* [ABOUT THIS EXERCISE]
Give back every entry exactly as it is written, but not the pictures.

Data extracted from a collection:
+ + + + +

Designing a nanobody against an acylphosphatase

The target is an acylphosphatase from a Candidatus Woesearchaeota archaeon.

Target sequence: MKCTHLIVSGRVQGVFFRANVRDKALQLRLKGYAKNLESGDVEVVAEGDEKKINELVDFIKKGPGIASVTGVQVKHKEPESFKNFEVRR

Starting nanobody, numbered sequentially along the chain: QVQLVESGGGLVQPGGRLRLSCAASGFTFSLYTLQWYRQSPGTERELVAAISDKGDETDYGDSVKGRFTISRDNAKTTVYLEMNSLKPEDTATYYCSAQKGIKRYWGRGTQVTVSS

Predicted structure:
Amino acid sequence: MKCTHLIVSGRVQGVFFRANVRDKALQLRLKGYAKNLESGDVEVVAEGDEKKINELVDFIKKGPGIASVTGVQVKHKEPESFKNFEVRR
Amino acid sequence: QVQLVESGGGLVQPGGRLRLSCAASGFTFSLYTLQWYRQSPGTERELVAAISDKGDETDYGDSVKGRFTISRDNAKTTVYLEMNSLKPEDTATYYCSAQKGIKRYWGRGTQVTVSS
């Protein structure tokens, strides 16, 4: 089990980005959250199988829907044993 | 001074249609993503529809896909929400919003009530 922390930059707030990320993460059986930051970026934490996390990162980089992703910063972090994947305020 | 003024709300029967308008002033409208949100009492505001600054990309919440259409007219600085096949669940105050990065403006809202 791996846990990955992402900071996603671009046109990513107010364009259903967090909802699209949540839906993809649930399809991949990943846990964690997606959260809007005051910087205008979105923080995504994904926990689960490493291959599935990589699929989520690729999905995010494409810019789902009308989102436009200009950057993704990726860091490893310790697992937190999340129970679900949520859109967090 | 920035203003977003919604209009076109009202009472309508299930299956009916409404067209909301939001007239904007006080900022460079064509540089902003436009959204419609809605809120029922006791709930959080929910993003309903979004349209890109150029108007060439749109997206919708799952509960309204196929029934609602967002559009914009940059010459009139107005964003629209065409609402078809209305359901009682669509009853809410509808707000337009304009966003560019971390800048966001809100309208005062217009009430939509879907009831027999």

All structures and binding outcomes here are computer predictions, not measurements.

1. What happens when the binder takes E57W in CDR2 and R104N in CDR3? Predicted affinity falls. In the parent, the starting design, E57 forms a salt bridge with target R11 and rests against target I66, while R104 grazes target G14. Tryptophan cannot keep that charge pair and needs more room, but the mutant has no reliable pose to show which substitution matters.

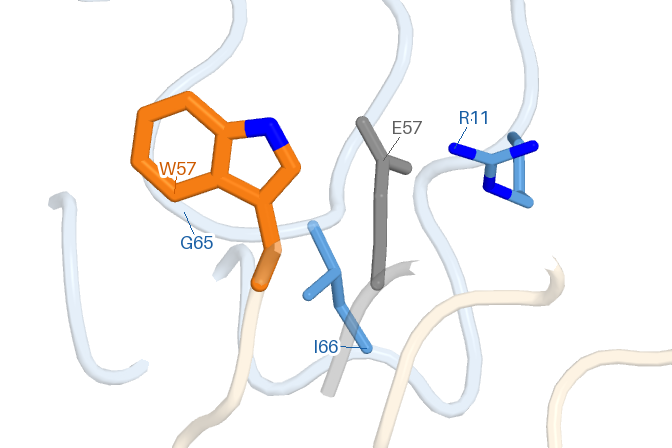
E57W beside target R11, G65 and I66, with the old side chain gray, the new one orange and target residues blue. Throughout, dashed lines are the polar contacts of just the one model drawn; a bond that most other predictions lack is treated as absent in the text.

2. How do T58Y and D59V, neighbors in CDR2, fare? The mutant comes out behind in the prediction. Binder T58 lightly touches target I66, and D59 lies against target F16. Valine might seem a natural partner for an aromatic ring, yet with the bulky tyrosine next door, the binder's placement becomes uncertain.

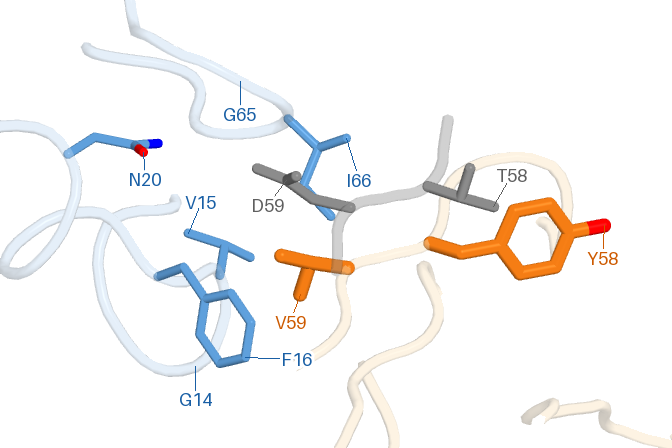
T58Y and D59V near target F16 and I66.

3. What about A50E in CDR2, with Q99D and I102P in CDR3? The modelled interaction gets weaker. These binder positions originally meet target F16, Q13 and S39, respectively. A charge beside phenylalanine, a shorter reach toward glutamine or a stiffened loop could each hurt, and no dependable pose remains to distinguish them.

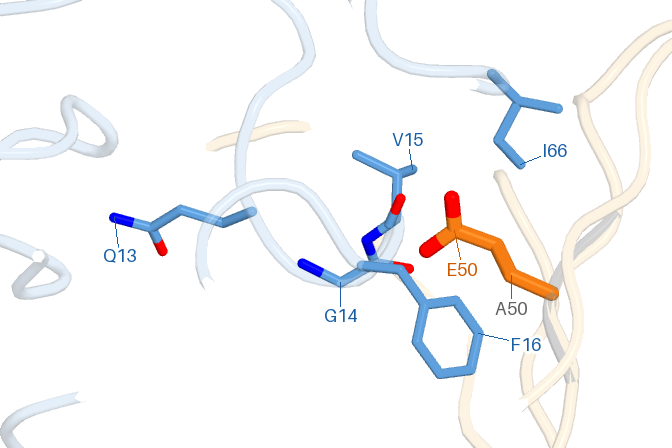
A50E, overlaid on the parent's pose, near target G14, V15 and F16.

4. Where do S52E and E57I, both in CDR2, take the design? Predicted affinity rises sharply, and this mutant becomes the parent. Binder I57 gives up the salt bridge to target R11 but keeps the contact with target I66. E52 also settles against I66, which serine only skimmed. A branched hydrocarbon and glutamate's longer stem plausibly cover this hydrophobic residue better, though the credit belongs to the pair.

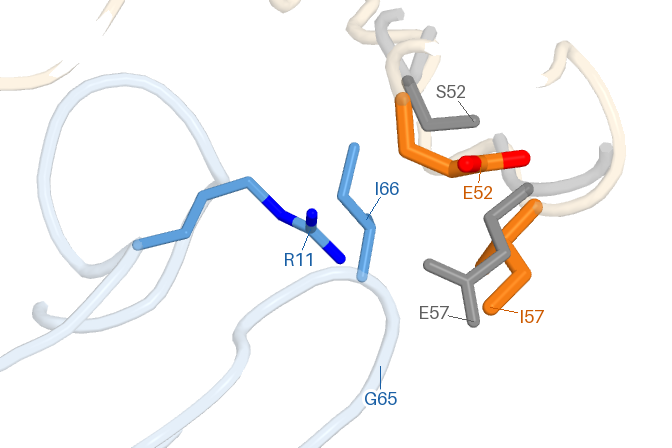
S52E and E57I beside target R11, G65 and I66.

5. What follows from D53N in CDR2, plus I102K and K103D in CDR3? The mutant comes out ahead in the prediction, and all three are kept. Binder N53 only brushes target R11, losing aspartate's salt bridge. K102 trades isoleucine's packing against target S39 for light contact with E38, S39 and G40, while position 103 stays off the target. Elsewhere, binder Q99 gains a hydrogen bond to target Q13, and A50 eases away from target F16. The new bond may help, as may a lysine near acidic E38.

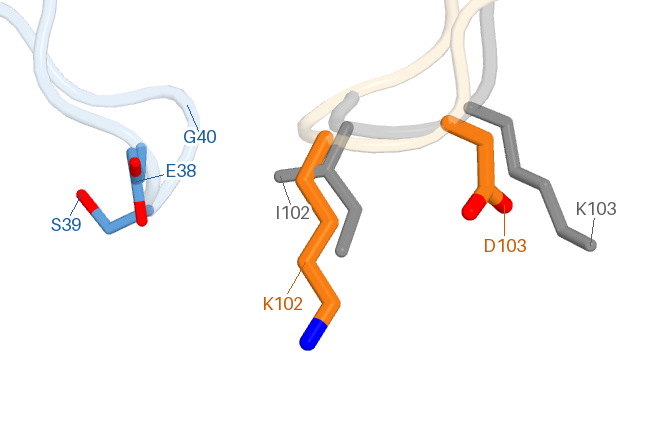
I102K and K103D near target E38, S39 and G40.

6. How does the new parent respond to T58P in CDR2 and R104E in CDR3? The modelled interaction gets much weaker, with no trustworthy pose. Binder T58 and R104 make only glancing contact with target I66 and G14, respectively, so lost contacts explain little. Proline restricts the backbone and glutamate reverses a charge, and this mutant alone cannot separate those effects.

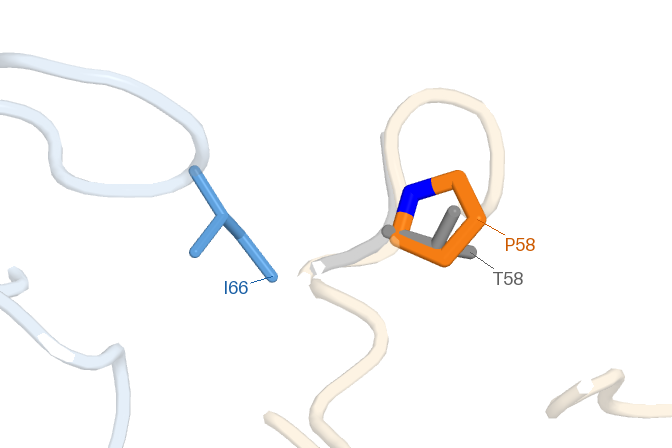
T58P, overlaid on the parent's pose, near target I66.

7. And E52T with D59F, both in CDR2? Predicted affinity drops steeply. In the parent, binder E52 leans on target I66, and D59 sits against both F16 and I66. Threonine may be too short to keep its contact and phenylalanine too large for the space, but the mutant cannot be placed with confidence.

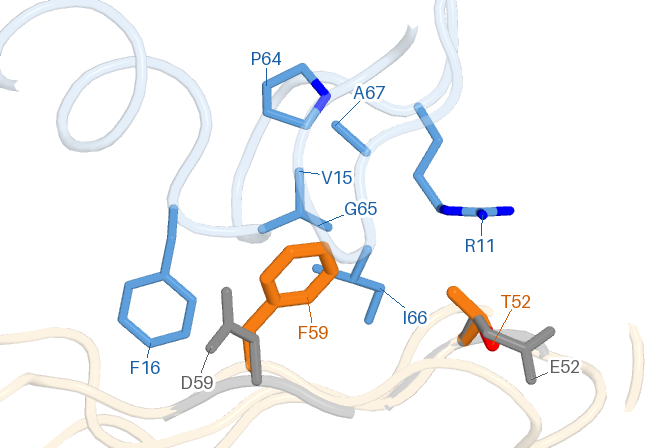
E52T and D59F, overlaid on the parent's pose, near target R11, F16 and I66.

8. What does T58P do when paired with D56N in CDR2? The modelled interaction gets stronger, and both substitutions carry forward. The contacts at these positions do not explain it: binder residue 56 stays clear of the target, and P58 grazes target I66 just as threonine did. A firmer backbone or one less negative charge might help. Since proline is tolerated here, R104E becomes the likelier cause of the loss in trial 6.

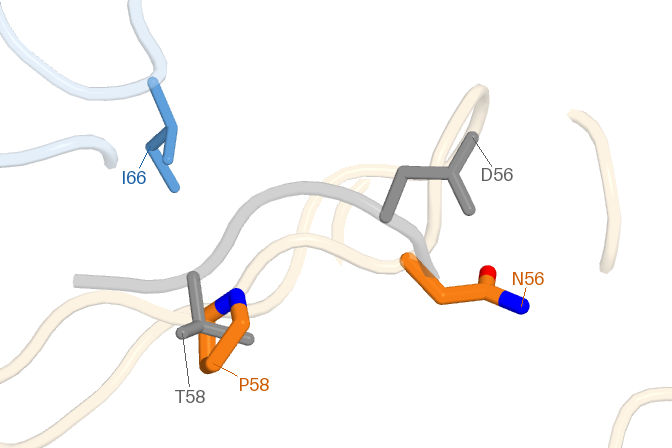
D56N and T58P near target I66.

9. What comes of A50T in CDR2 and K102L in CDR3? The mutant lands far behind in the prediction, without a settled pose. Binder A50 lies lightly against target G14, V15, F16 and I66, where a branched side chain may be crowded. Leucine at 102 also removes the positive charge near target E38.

+ + + + +

* [EXERCISE OUTPUT]
Designing a nanobody against an acylphosphatase

The target is an acylphosphatase from a Candidatus Woesearchaeota archaeon.

Target sequence: MKCTHLIVSGRVQGVFFRANVRDKALQLRLKGYAKNLESGDVEVVAEGDEKKINELVDFIKKGPGIASVTGVQVKHKEPESFKNFEVRR

Starting nanobody, numbered sequentially along the chain: QVQLVESGGGLVQPGGRLRLSCAASGFTFSLYTLQWYRQSPGTERELVAAISDKGDETDYGDSVKGRFTISRDNAKTTVYLEMNSLKPEDTATYYCSAQKGIKRYWGRGTQVTVSS

Predicted structure:
Amino acid sequence: MKCTHLIVSGRVQGVFFRANVRDKALQLRLKGYAKNLESGDVEVVAEGDEKKINELVDFIKKGPGIASVTGVQVKHKEPESFKNFEVRR
Amino acid sequence: QVQLVESGGGLVQPGGRLRLSCAASGFTFSLYTLQWYRQSPGTERELVAAISDKGDETDYGDSVKGRFTISRDNAKTTVYLEMNSLKPEDTATYYCSAQKGIKRYWGRGTQVTVSS
């Protein structure tokens, strides 16, 4: 089990980005959250199988829907044993 | 001074249609993503529809896909929400919003009530 922390930059707030990320993460059986930051970026934490996390990162980089992703910063972090994947305020 | 003024709300029967308008002033409208949100009492505001600054990309919440259409007219600085096949669940105050990065403006809202 791996846990990955992402900071996603671009046109990513107010364009259903967090909802699209949540839906993809649930399809991949990943846990964690997606959260809007005051910087205008979105923080995504994904926990689960490493291959599935990589699929989520690729999905995010494409810019789902009308989102436009200009950057993704990726860091490893310790697992937190999340129970679900949520859109967090 | 920035203003977003919604209009076109009202009472309508299930299956009916409404067209909301939001007239904007006080900022460079064509540089902003436009959204419609809605809120029922006791709930959080929910993003309903979004349209890109150029108007060439749109997206919708799952509960309204196929029934609602967002559009914009940059010459009139107005964003629209065409609402078809209305359901009682669509009853809410509808707000337009304009966003560019971390800048966001809100309208005062217009009430939509879907009831027999």

All structures and binding outcomes here are computer predictions, not measurements.

1. What happens when the binder takes E57W in CDR2 and R104N in CDR3? Predicted affinity falls. In the parent, the starting design, E57 forms a salt bridge with target R11 and rests against target I66, while R104 grazes target G14. Tryptophan cannot keep that charge pair and needs more room, but the mutant has no reliable pose to show which substitution matters.

E57W beside target R11, G65 and I66, with the old side chain gray, the new one orange and target residues blue. Throughout, dashed lines are the polar contacts of just the one model drawn; a bond that most other predictions lack is treated as absent in the text.

2. How do T58Y and D59V, neighbors in CDR2, fare? The mutant comes out behind in the prediction. Binder T58 lightly touches target I66, and D59 lies against target F16. Valine might seem a natural partner for an aromatic ring, yet with the bulky tyrosine next door, the binder's placement becomes uncertain.

T58Y and D59V near target F16 and I66.

3. What about A50E in CDR2, with Q99D and I102P in CDR3? The modelled interaction gets weaker. These binder positions originally meet target F16, Q13 and S39, respectively. A charge beside phenylalanine, a shorter reach toward glutamine or a stiffened loop could each hurt, and no dependable pose remains to distinguish them.

A50E, overlaid on the parent's pose, near target G14, V15 and F16.

4. Where do S52E and E57I, both in CDR2, take the design? Predicted affinity rises sharply, and this mutant becomes the parent. Binder I57 gives up the salt bridge to target R11 but keeps the contact with target I66. E52 also settles against I66, which serine only skimmed. A branched hydrocarbon and glutamate's longer stem plausibly cover this hydrophobic residue better, though the credit belongs to the pair.

S52E and E57I beside target R11, G65 and I66.

5. What follows from D53N in CDR2, plus I102K and K103D in CDR3? The mutant comes out ahead in the prediction, and all three are kept. Binder N53 only brushes target R11, losing aspartate's salt bridge. K102 trades isoleucine's packing against target S39 for light contact with E38, S39 and G40, while position 103 stays off the target. Elsewhere, binder Q99 gains a hydrogen bond to target Q13, and A50 eases away from target F16. The new bond may help, as may a lysine near acidic E38.

I102K and K103D near target E38, S39 and G40.

6. How does the new parent respond to T58P in CDR2 and R104E in CDR3? The modelled interaction gets much weaker, with no trustworthy pose. Binder T58 and R104 make only glancing contact with target I66 and G14, respectively, so lost contacts explain little. Proline restricts the backbone and glutamate reverses a charge, and this mutant alone cannot separate those effects.

T58P, overlaid on the parent's pose, near target I66.

7. And E52T with D59F, both in CDR2? Predicted affinity drops steeply. In the parent, binder E52 leans on target I66, and D59 sits against both F16 and I66. Threonine may be too short to keep its contact and phenylalanine too large for the space, but the mutant cannot be placed with confidence.

E52T and D59F, overlaid on the parent's pose, near target R11, F16 and I66.

8. What does T58P do when paired with D56N in CDR2? The modelled interaction gets stronger, and both substitutions carry forward. The contacts at these positions do not explain it: binder residue 56 stays clear of the target, and P58 grazes target I66 just as threonine did. A firmer backbone or one less negative charge might help. Since proline is tolerated here, R104E becomes the likelier cause of the loss in trial 6.

D56N and T58P near target I66.

9. What comes of A50T in CDR2 and K102L in CDR3? The mutant lands far behind in the prediction, without a settled pose. Binder A50 lies lightly against target G14, V15, F16 and I66, where a branched side chain may be crowded. Leucine at 102 also removes the positive charge near target E38.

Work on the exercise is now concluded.